The first chapter of All One in Christ that deals specifically with CRT naturally tries to define it, which Feser does with ample quotations from the movement’s chief spokesmen:  Richard Delgado and Jean Sephancic, Ibraim X. Kendi, and Robin DiAngelo, among others. What they say about themselves is shocking, namely, that a new order must come into being, one composed of black racism, Marxian consolidation of power, and rejection of Western liberal political institutions and ideas (constitutionalism, reason, evidence-based legal examination, individual responsibility). Ringing changes on the Post-modernists’ and Frankfurt School Critical Theorists’ great theme, Kendi explains that the goal is acquisition of power. The inordinate political and cultural influence CRT has gained with the help of bureaucrats, lawmakers, academics, and TV producers exists to stamp all of those who disagree, with the hated label “racist,” a term that includes those who are homophobic, Islamophobic, transphobic, sexist, and generally bourgeois. One’s intentions or anti-racist past are irrelevant: if you’re white (and sometimes a wayward-thinking black), you’re guilty.
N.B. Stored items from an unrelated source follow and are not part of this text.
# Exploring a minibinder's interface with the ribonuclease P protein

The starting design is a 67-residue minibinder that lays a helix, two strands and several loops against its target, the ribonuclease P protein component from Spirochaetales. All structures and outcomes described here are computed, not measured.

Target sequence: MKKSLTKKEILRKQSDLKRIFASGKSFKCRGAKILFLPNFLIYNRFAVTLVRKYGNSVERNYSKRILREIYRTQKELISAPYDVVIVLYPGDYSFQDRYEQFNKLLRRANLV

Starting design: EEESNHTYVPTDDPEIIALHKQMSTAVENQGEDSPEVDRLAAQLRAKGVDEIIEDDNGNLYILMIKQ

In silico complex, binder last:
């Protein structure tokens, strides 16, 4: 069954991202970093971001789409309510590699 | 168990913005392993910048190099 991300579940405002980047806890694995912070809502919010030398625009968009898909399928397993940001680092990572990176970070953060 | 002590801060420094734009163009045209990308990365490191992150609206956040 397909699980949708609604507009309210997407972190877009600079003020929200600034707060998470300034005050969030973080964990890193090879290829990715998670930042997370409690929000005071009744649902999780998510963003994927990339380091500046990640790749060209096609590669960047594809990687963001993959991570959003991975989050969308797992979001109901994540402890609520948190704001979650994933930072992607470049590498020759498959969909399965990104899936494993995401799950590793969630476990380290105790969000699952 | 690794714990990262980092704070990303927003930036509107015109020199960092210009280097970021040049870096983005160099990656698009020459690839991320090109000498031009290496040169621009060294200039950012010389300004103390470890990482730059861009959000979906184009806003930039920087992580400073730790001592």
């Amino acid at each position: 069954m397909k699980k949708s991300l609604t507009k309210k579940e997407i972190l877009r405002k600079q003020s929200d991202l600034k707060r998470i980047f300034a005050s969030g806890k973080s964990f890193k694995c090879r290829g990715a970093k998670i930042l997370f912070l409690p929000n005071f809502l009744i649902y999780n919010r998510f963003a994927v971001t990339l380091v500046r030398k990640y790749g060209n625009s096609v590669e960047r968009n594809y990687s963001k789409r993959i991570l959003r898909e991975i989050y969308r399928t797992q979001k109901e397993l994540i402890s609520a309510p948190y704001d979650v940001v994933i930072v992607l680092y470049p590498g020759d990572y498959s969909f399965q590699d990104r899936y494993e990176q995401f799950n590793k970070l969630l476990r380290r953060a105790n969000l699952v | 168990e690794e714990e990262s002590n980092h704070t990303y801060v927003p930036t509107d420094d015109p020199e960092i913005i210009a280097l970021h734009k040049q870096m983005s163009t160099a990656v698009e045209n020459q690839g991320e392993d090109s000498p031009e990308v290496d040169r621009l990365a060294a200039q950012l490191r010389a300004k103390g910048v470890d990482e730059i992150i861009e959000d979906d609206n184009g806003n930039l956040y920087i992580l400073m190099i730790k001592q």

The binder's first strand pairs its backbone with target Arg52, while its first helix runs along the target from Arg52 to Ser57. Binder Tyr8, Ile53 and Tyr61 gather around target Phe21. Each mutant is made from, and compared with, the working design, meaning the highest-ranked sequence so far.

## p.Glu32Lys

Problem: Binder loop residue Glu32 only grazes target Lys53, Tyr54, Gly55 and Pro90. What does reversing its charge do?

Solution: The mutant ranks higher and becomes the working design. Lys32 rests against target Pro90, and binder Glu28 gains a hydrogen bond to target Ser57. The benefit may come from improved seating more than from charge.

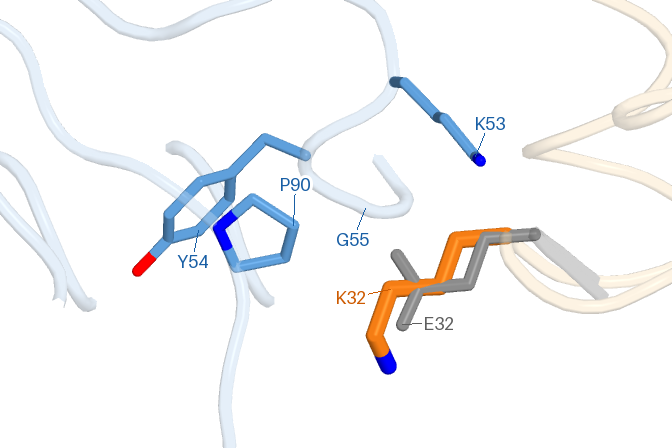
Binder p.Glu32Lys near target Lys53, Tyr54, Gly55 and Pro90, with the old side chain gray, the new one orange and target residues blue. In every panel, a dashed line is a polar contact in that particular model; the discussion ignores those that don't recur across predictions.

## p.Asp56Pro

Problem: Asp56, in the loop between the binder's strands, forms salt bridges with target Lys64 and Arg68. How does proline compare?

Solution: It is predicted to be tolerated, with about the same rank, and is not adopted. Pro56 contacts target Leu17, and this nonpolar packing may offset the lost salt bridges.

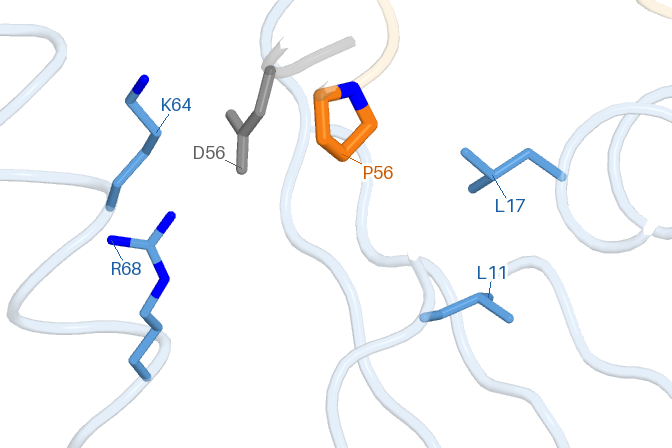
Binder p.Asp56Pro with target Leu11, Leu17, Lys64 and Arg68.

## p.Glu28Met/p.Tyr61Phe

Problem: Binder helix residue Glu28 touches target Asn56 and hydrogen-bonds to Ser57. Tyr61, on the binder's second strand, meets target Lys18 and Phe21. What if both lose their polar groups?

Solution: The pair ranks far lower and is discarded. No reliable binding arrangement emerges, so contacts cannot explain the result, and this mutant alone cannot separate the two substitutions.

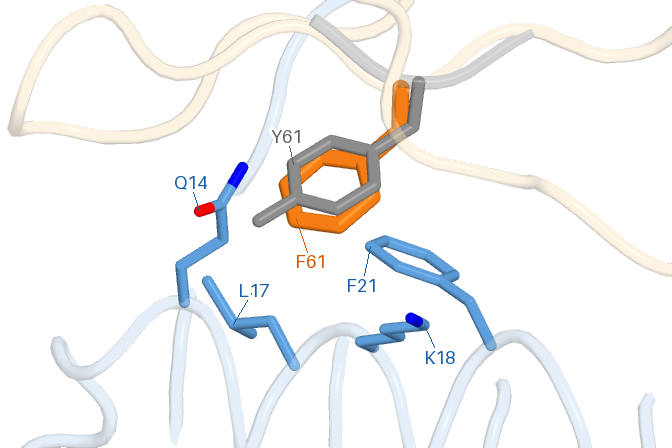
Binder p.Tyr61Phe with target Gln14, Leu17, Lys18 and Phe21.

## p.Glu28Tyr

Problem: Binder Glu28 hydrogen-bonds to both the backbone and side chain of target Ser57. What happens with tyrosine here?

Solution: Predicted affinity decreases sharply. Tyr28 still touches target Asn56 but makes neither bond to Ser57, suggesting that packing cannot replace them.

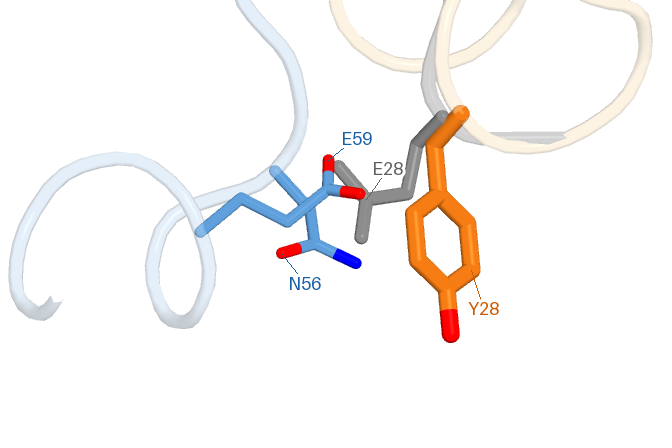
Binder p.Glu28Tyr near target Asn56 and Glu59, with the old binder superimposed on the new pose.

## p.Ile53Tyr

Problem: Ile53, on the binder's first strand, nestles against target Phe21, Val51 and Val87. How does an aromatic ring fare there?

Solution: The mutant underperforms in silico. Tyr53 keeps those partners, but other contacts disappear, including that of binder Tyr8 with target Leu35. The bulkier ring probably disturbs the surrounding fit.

Feser’s refutation of CRT’s claims then unfolds over three chapters: part one laying out the myriad logical fallacies CRT’s advocates use; part two dealing with the movement’s “social scientific” weaknesses; and part three describing a Roman Catholic response to CRT.

It would take far too much space here to do justice to Feser’s careful argument, but perhaps his most striking point is his last chapter, discussing the disturbing similarities CRT shares with both Marxism and Nazism. Just as those totalitarian systems condemned people for being capitalist (middle class, kulaks) or Jewish, CRT trains its sights on an enemy, whiteness, identifying it as a cancer in the body of society. Like the Gnostic and Manichaean heretics in the first centuries of Christianity, the Kendis and DiAngelos separate the world into camps of absolute good and absolute evil. And since these modern Gnostics reject an otherworldly salvation through faith in Christ (a point Feser emphasizes by highlighting Kendi’s own liberation theology), they place their hope in the here-and-now (Voeglin’s “immanentizing the eschaton”), a fundamentally materialistic final victory over what they define as a big-tent white racism. In effect, they “sacralize the revolution,” which, like the chief totalitarian ideologies of the 20th century, will likely result in horror and destruction, a true “cancel culture.”

All One in Christ is a model of succinct argument, terse prose, and painstaking organization. Hardly a word is wasted. If you want to know—and know how to combat—the new heresy of CRT, this is the book for you. And, as I’ve already suggested, it’s a book for millions if they’ll just read it.